_Available data_
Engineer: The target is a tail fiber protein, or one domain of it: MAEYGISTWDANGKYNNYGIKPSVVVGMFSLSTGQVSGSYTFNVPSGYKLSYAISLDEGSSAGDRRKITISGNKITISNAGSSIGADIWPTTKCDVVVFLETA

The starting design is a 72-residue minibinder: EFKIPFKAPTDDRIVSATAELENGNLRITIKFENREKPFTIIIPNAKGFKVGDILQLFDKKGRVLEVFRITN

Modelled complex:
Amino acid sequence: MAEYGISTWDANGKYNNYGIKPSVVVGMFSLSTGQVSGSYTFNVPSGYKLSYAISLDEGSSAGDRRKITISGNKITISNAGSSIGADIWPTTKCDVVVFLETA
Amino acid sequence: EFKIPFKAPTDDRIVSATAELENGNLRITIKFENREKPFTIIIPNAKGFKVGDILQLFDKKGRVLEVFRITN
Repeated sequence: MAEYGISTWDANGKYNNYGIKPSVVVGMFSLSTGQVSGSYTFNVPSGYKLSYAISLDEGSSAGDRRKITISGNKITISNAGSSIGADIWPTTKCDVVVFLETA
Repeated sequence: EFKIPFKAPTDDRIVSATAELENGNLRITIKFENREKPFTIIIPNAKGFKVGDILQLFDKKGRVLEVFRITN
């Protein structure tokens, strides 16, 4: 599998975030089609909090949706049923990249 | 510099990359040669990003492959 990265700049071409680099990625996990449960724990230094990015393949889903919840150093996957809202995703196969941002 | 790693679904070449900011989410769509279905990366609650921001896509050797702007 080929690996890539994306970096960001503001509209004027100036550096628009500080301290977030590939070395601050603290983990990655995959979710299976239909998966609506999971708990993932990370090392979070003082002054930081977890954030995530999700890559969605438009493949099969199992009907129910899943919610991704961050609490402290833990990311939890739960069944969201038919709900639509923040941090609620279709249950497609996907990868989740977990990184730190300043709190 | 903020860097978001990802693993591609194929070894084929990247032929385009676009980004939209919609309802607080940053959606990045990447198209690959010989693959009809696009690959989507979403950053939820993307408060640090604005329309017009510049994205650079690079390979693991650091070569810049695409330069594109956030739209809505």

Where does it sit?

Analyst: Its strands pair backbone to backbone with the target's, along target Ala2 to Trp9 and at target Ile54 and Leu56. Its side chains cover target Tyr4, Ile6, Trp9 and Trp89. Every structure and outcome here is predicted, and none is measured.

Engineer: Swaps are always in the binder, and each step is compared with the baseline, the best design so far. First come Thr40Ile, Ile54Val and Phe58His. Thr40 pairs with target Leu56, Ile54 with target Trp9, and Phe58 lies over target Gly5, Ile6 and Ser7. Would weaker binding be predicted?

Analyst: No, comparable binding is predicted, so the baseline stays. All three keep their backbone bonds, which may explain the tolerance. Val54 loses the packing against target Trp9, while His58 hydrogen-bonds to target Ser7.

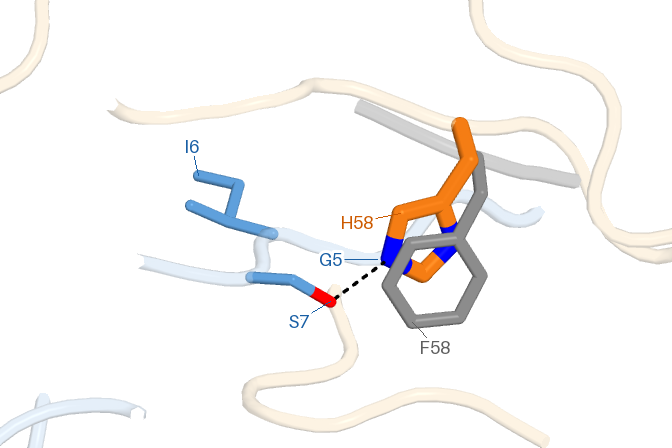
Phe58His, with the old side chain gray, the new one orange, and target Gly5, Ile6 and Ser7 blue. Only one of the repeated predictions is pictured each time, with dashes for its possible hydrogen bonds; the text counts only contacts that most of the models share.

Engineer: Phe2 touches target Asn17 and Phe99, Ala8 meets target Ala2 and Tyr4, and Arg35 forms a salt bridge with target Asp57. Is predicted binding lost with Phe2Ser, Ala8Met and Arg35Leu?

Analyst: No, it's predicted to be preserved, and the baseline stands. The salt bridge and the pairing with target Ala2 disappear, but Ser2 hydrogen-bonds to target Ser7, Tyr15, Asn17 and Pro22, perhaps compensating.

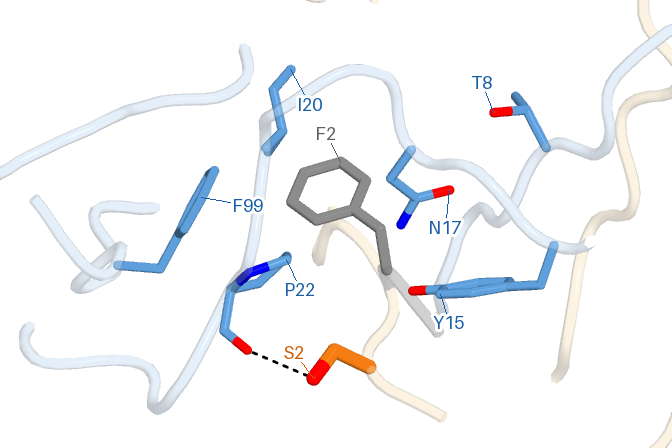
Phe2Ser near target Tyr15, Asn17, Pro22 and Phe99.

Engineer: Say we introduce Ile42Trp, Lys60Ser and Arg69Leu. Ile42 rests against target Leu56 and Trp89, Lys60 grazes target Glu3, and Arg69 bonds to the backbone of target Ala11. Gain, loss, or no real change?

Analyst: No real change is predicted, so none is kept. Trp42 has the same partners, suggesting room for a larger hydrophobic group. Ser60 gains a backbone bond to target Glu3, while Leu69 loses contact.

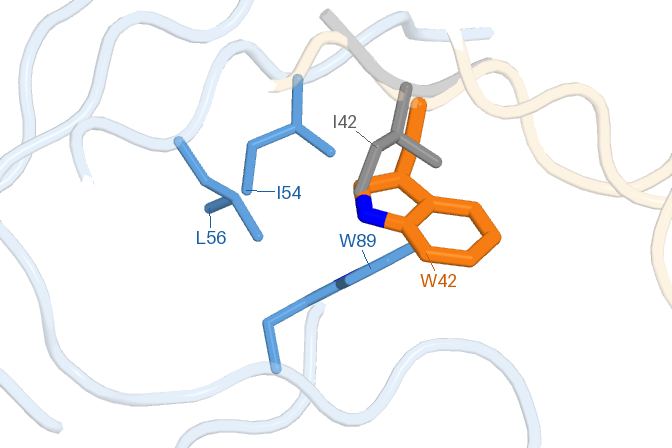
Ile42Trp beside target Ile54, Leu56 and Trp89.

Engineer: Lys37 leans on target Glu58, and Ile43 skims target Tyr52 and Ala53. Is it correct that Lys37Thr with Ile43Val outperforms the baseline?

_Work instruction_
Could you repeat exactly the lines in the listing above from the one with "structure tokens, strides" down to the one with "Analyst: Its strands"? Include both of those lines.

_Task output_
């Protein structure tokens, strides 16, 4: 599998975030089609909090949706049923990249 | 510099990359040669990003492959 990265700049071409680099990625996990449960724990230094990015393949889903919840150093996957809202995703196969941002 | 790693679904070449900011989410769509279905990366609650921001896509050797702007 080929690996890539994306970096960001503001509209004027100036550096628009500080301290977030590939070395601050603290983990990655995959979710299976239909998966609506999971708990993932990370090392979070003082002054930081977890954030995530999700890559969605438009493949099969199992009907129910899943919610991704961050609490402290833990990311939890739960069944969201038919709900639509923040941090609620279709249950497609996907990868989740977990990184730190300043709190 | 903020860097978001990802693993591609194929070894084929990247032929385009676009980004939209919609309802607080940053959606990045990447198209690959010989693959009809696009690959989507979403950053939820993307408060640090604005329309017009510049994205650079690079390979693991650091070569810049695409330069594109956030739209809505």

Where does it sit?

Analyst: Its strands pair backbone to backbone with the target's, along target Ala2 to Trp9 and at target Ile54 and Leu56. Its side chains cover target Tyr4, Ile6, Trp9 and Trp89. Every structure and outcome here is predicted, and none is measured.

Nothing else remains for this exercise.